Figure 5. Elevated NLP-12 signaling induces a chronic local search-like state.

(A) Representative tracks (45 s) of wild type (black lines) and nlp-12(OE) (red lines) animals during 0–5 and 30–35 minute intervals after removal from food as indicated. nlp-12(OE) refers to a transgenic strain (ufIs104) stably expressing high levels of the wild type nlp-12 genomic sequence. Note that high angled reorientations still persist during the 30–35 minute interval for nlp-12(OE) in contrast to the long forward run of the wild type animal. The starting point of each track is indicated by an arrowhead (wild type: black; nlp-12(OE): red). (B) Total directional reorientations measured during 0–5 and 30–35 minute intervals following removal from food for wild type (n = 8) and nlp-12(OE) (n = 15) animals. (C) Average body bend amplitude for the genotypes indicated. –DVA refers to DVA ablation (WT: n = 11, nlp-12(OE): n = 15, nlp-12(OE) -DVA: n = 10, unc-29: n = 30, unc-29;nlp-12(OE): n = 22, acr-16: n = 16, acr-16;nlp-12(OE): n = 15). (D) Frequency distribution of bending angles for wild type (black) and nlp-12(OE) (red) animals monitored on bacteria seeded plates for 30 s (WT: n = 12, nlp-12(OE): n = 15). (E) Bar graph depicting total percentage of bending angles ≥75° for the genotypes indicated (WT: n = 12, nlp-12(OE): n = 14, nlp-12(OE) -DVA: n = 9, unc-29: n = 10, unc-29;nlp-12(OE): n = 12, acr-16: n = 10, acr-16;nlp-12(OE): n = 12). Note that wild type worms rarely execute bends ≥75°. Bars represent mean (±SEM). For (B), (C) and (E) ***, p<0.0001 by ANOVA with Sidak's post-hoc test.

Figure 6. Evoked synaptic responses are prolonged in L-AChR(gf) animals and require nlp-12.

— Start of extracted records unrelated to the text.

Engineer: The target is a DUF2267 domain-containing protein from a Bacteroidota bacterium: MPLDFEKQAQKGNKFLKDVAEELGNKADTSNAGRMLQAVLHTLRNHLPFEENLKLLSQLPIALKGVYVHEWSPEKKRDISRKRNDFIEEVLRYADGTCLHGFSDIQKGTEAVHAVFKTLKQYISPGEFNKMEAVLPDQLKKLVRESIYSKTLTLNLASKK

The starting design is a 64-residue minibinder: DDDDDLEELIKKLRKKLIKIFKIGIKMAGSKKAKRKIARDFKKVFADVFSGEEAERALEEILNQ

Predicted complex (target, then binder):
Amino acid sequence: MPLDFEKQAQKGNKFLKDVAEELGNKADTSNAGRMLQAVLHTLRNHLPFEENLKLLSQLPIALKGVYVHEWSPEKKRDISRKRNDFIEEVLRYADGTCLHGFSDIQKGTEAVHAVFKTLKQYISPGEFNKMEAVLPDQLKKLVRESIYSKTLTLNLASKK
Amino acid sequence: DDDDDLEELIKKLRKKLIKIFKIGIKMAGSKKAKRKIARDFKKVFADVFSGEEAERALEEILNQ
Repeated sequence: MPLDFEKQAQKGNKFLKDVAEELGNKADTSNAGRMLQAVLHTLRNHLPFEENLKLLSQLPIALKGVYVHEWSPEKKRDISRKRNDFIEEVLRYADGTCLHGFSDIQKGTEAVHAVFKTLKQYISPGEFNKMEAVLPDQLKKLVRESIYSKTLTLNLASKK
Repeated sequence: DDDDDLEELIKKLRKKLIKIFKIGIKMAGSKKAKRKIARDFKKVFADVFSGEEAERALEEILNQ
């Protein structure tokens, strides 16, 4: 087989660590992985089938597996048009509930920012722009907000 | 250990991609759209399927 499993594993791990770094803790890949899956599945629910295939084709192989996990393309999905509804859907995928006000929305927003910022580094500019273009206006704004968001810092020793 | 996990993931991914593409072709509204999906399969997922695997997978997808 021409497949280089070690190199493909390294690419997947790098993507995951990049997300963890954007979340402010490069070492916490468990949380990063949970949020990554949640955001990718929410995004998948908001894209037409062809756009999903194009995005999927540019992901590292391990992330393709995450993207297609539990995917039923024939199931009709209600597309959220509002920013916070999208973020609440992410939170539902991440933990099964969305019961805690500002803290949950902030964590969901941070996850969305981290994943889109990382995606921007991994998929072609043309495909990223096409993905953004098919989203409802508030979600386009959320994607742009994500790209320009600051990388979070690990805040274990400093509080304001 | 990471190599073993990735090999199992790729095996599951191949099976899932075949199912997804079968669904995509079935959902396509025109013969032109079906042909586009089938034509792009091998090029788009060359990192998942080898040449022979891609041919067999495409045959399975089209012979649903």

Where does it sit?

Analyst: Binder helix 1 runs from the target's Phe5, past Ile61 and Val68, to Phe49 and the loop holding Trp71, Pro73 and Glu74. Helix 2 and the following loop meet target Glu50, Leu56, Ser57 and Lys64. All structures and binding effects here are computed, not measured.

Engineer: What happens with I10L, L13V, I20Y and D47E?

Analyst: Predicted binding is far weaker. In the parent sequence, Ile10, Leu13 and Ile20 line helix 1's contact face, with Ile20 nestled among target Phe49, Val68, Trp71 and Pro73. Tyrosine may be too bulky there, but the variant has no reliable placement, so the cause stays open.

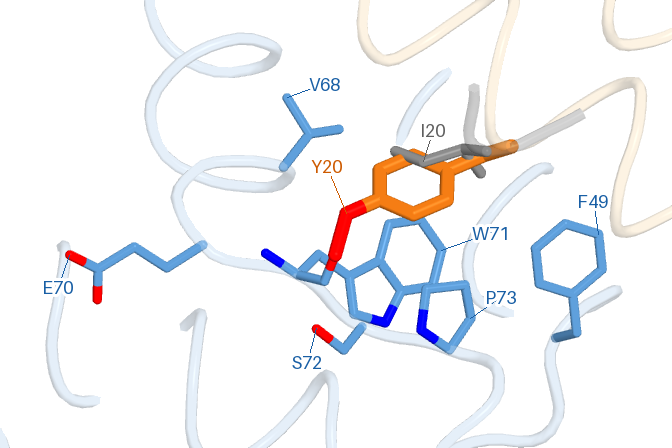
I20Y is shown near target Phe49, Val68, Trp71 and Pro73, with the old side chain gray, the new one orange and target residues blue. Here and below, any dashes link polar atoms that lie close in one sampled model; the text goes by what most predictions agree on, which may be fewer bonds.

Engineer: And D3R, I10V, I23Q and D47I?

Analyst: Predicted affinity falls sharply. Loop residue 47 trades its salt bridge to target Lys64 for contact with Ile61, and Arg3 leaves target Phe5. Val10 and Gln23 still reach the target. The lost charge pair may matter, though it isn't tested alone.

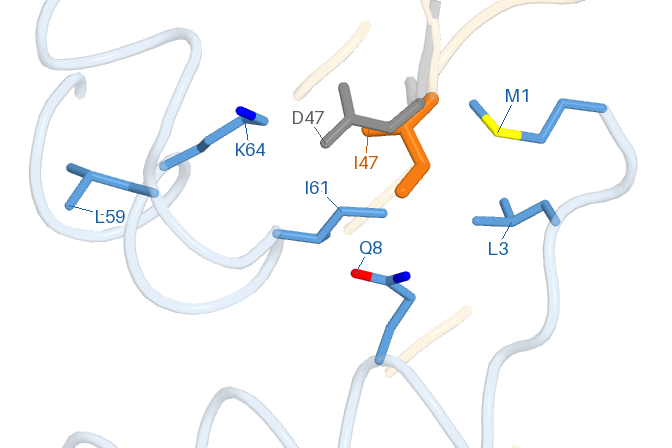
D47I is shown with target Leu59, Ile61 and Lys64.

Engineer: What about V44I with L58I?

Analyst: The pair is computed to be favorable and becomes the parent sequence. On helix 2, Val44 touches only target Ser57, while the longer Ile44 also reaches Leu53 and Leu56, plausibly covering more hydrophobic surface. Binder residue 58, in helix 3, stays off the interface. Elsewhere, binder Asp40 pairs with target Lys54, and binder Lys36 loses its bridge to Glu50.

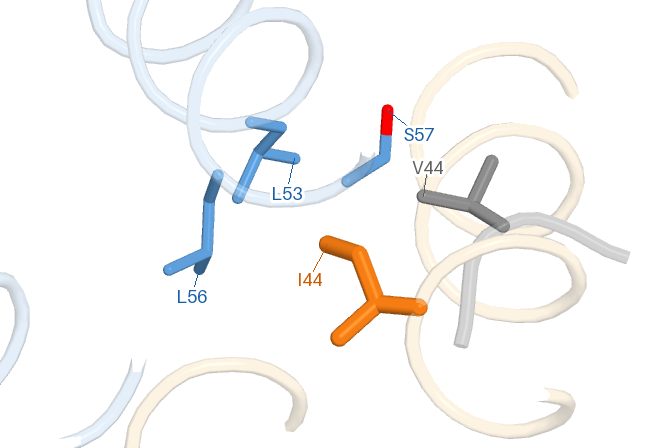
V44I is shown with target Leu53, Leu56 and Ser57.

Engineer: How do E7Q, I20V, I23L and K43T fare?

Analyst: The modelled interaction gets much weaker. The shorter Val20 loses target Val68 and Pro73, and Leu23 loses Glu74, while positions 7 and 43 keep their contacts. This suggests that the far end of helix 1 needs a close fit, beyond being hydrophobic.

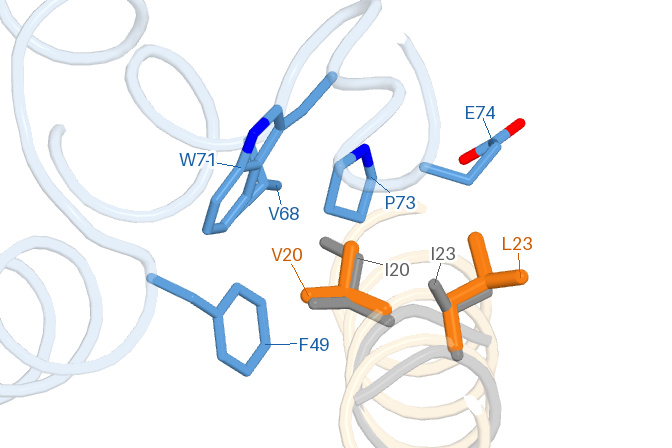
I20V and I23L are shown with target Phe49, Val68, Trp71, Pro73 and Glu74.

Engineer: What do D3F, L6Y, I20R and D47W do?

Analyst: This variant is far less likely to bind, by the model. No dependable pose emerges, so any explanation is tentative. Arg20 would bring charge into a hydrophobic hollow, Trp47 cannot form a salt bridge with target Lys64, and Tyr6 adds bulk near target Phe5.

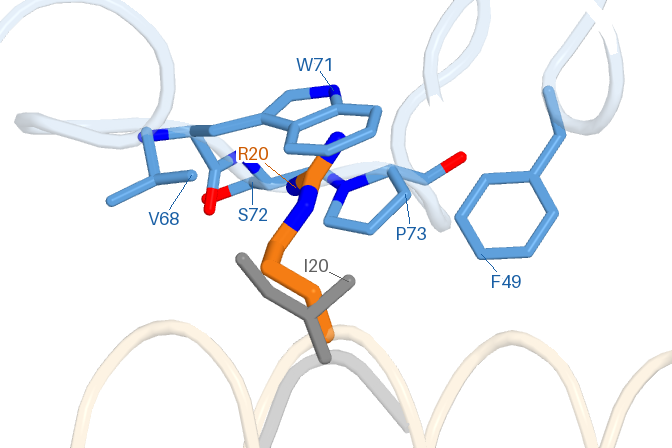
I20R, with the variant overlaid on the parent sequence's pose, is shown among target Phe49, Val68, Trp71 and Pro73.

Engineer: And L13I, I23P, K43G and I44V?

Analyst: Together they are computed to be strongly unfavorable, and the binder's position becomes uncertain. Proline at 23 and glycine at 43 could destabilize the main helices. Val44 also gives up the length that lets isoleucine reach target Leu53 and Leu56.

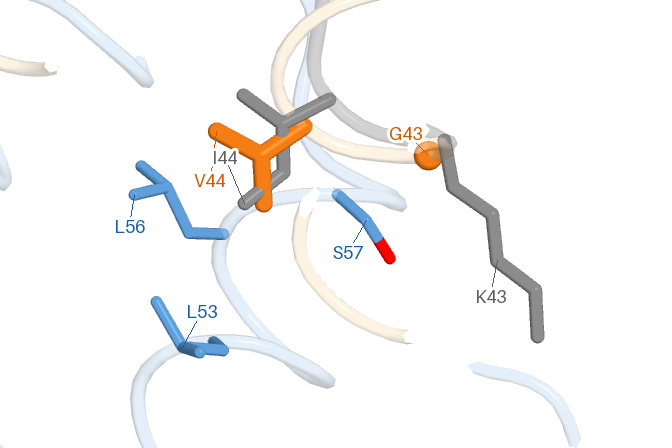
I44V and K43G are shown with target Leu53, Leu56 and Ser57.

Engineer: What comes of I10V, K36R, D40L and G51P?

(A) Time course of paralysis in the presence of the L-AChR agonist levamisole (200 µM) for wild type, L-AChR(gf), nlp-12 mutants and nlp-12;L-AChR(gf) animals as indicated. Each data point represents the mean (± SEM) for at least 10 trials. (B) Current responses to pressure application (1 s) of levamisole (500 µM) recorded from body wall muscles of control (− transgene) (n = 5), L-AChR(gf) (n = 6) and nlp-12;L-AChR(gf) (n = 4) animals as indicated. Holding potential was −60 mV. (C) The ratio of the current amplitude 1 s after the start of levamisole application (steady state) to the peak current for control, L-AChR(gf), and nlp-12;L-AChR(gf) animals as indicated. (D) Current responses to photostimulation of motor neurons (10 ms, upper or 800 ms, lower) recorded from body wall muscles of control, L-AChR(gf), and nlp-12;L-AChR(gf) animals as indicated. Holding potential was −80 mV. Recordings were made in the presence of the N-AChR antagonist dHβE (10 µM) to isolate the L-AChR mediated current. (E, F) Average amplitude (E) decay time constant (F) for synaptic responses to 10 ms motor neuron photostimulation for the genotypes indicated. The decay phase of L-AChR mediated evoked current responses were fit with a single exponential. Bars represent mean (± SEM) of amplitude and decay time constant values calculated for responses from control (n = 19), L-AChR(gf) (n = 11), and nlp-12;L-AChR(gf) (n = 11) animals. ***, p<0.0001 by ANOVA with Sidak's post-hoc test. Each strain stably expressed the Pacr-2::ChR2-GFP transgene (ufIs23) for photostimulation of motor neurons.